The dataset simulation of operational conditions involves recordings through speakers under three distinct types of background noise to mimic real-world industrial environments: laboratory environment noise (Lab), workshop noise (Work), and hydraulic noise (Hydr). The laboratory environment contains minimal noise artefacts of the room itself. Hydraulic and workshop noises were played at both medium and loud volumes during recording sessions to further simulate varying operational conditions. This approach was designed to ensure the dataset’s applicability in training models for leak detection across a broad spectrum of real-world scenarios, enhancing its utility for practical applications in industrial settings. The pressure of the compressed air system is set to 6 bar with “tube” that should simulate a leaking tube. To limit bias in the data and obtain valid results, three recording sessions with the 15 configurations have been performed.

3.2. Data Structuring

While the foundational acoustic data is drawn from the publicly available IDMT-ISA-Compressed-Air (IICA) dataset [40], the core scientific contribution presented herein lies in the novel data structuring strategies and the specific methodologies derived and developed for processing, augmenting, and analyzing this data for robust leak detection. Figure 2 illustrates how the audio data is divided for training, validation, and testing of the leak detection model. Data from Microphones 1, 2, and 3, combined with different background noises (Lab, Workshop, or Hydraulic, representing various training conditions like ‘NoNoise’, ‘OtherNoise’, and ‘Benchmark’), is split into an 80% training dataset and a 20% validation dataset. Separately, data from Microphone 4, specifically combined with Hydraulic background noise, is used exclusively as the test dataset to evaluate the final classification performance (distinguishing ‘Leak’ from ‘No Leak’). A binary classification task was applied to the spectrograms, distinguishing between “no leak” (valve opening < 4.5 turns) and “leak present” (valve opening > 5.5 turns) based on the valve opening. Workshop noises were used for training and validation at both medium (m) and loud (l) volumes to further simulate varying operational conditions.

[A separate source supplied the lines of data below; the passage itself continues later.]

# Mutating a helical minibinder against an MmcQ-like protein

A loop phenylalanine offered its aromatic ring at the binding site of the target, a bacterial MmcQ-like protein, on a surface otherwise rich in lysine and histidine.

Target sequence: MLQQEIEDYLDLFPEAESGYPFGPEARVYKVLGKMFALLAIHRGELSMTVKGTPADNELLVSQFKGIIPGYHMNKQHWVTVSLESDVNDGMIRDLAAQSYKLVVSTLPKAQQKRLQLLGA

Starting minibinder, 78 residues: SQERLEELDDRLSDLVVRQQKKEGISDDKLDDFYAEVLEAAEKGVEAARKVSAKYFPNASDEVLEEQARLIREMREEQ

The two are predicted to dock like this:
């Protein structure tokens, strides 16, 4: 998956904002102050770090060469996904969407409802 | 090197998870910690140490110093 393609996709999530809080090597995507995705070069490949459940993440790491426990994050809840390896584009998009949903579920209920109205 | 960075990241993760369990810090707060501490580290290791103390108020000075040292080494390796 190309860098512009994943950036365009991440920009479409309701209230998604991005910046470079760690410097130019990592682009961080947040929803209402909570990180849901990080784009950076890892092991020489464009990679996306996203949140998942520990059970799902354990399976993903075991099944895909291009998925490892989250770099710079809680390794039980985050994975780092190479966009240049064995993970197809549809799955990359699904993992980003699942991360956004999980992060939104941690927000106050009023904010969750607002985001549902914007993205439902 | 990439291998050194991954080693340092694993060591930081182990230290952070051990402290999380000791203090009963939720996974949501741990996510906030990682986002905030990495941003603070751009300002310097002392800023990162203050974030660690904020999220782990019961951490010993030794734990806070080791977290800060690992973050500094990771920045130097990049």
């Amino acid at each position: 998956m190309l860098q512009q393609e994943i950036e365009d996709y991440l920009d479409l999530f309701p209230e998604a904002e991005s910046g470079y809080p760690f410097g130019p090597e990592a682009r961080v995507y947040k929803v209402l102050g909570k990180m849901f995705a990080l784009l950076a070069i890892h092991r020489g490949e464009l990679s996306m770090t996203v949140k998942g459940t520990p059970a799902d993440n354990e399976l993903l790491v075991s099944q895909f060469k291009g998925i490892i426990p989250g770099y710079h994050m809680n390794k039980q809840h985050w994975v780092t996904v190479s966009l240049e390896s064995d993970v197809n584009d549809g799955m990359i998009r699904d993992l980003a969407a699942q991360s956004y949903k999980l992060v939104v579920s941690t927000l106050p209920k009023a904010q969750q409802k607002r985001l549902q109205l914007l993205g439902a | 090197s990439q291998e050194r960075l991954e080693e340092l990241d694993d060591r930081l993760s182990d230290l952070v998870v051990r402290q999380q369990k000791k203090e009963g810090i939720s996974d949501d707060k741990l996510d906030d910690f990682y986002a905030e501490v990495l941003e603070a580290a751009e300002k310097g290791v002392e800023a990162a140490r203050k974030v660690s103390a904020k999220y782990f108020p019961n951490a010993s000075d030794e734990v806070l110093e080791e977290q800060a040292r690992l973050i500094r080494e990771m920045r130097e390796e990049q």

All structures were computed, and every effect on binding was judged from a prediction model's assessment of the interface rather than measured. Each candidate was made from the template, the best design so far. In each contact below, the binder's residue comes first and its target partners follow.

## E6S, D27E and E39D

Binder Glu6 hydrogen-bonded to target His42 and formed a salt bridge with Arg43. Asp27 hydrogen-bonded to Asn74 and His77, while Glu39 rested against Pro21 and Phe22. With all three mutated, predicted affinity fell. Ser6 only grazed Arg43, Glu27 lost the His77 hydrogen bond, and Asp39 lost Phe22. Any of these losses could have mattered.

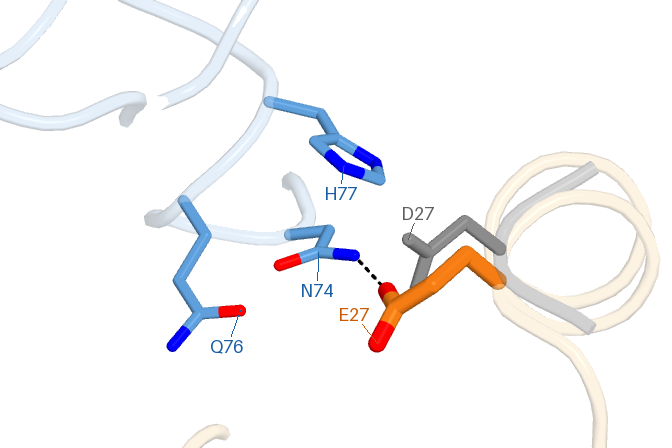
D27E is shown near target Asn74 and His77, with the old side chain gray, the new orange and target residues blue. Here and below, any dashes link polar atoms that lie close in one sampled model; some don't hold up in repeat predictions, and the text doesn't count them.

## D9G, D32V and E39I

To evaluate the performance under different training conditions and establish comparative baselines, three distinct approaches developed for this study were implemented using the structured training data:

• NoNoise Method: Utilized recordings with laboratory background sound. This sound is assumed to be negligible due to the quiet laboratory environment; the spectrograms effectively contain only the leak noise.
• OtherNoise Method: Used recordings with workshop noise as the background sound.
• Benchmark Method: Employed recordings with hydraulic background sound, which is the same type of background noise used in the test dataset.

The test dataset is identical across all methods and consists of audio recordings from Microphone 4 with hydraulic background noises at both medium (m) and loud (l) volumes. The test dataset has an equal sample size as the validation dataset of all methods. To create a realistic simulation of industrial environments where the distance and angle from the leak to the microphone are unpredictable, microphone 4 is exclusively utilized —a microphone not included in the training data—as the test dataset. This deliberate choice enhances the authenticity of the detection process by accounting for the inherent variability in leak positions relative to the microphone, a common challenge in real-world operations. By testing the model with microphone 4, its ability to perform effectively under unfamiliar conditions is evaluated, ensuring that it can adapt to the uncertainties of distance and angle encountered in practical leak detection scenarios. This approach strengthens the model’s reliability and applicability in industrial settings where precise leak locations cannot be predetermined.

Table 1. Training, Validation, and Test datasets selection.

Method	Data Specification	Training/Validation Dataset		Test Dataset
All methods	Leak Status	Yes	No	Yes	No
	Knob Turns	6.0–9.0	0.0–4.0	6.0–9.0	0.0–4.0
	Microphone and Background Noise Volume	Microphone 1–3 (medium + loud)		Microphone 4 (medium + loud)
NoNoise	Background Noise	Lab		Hydr
OtherNoise	Background Noise	Work		Hydr
Benchmark	Background Noise	Hydr		Hydr

provides details on the audio recordings used for training in each method and for the test dataset.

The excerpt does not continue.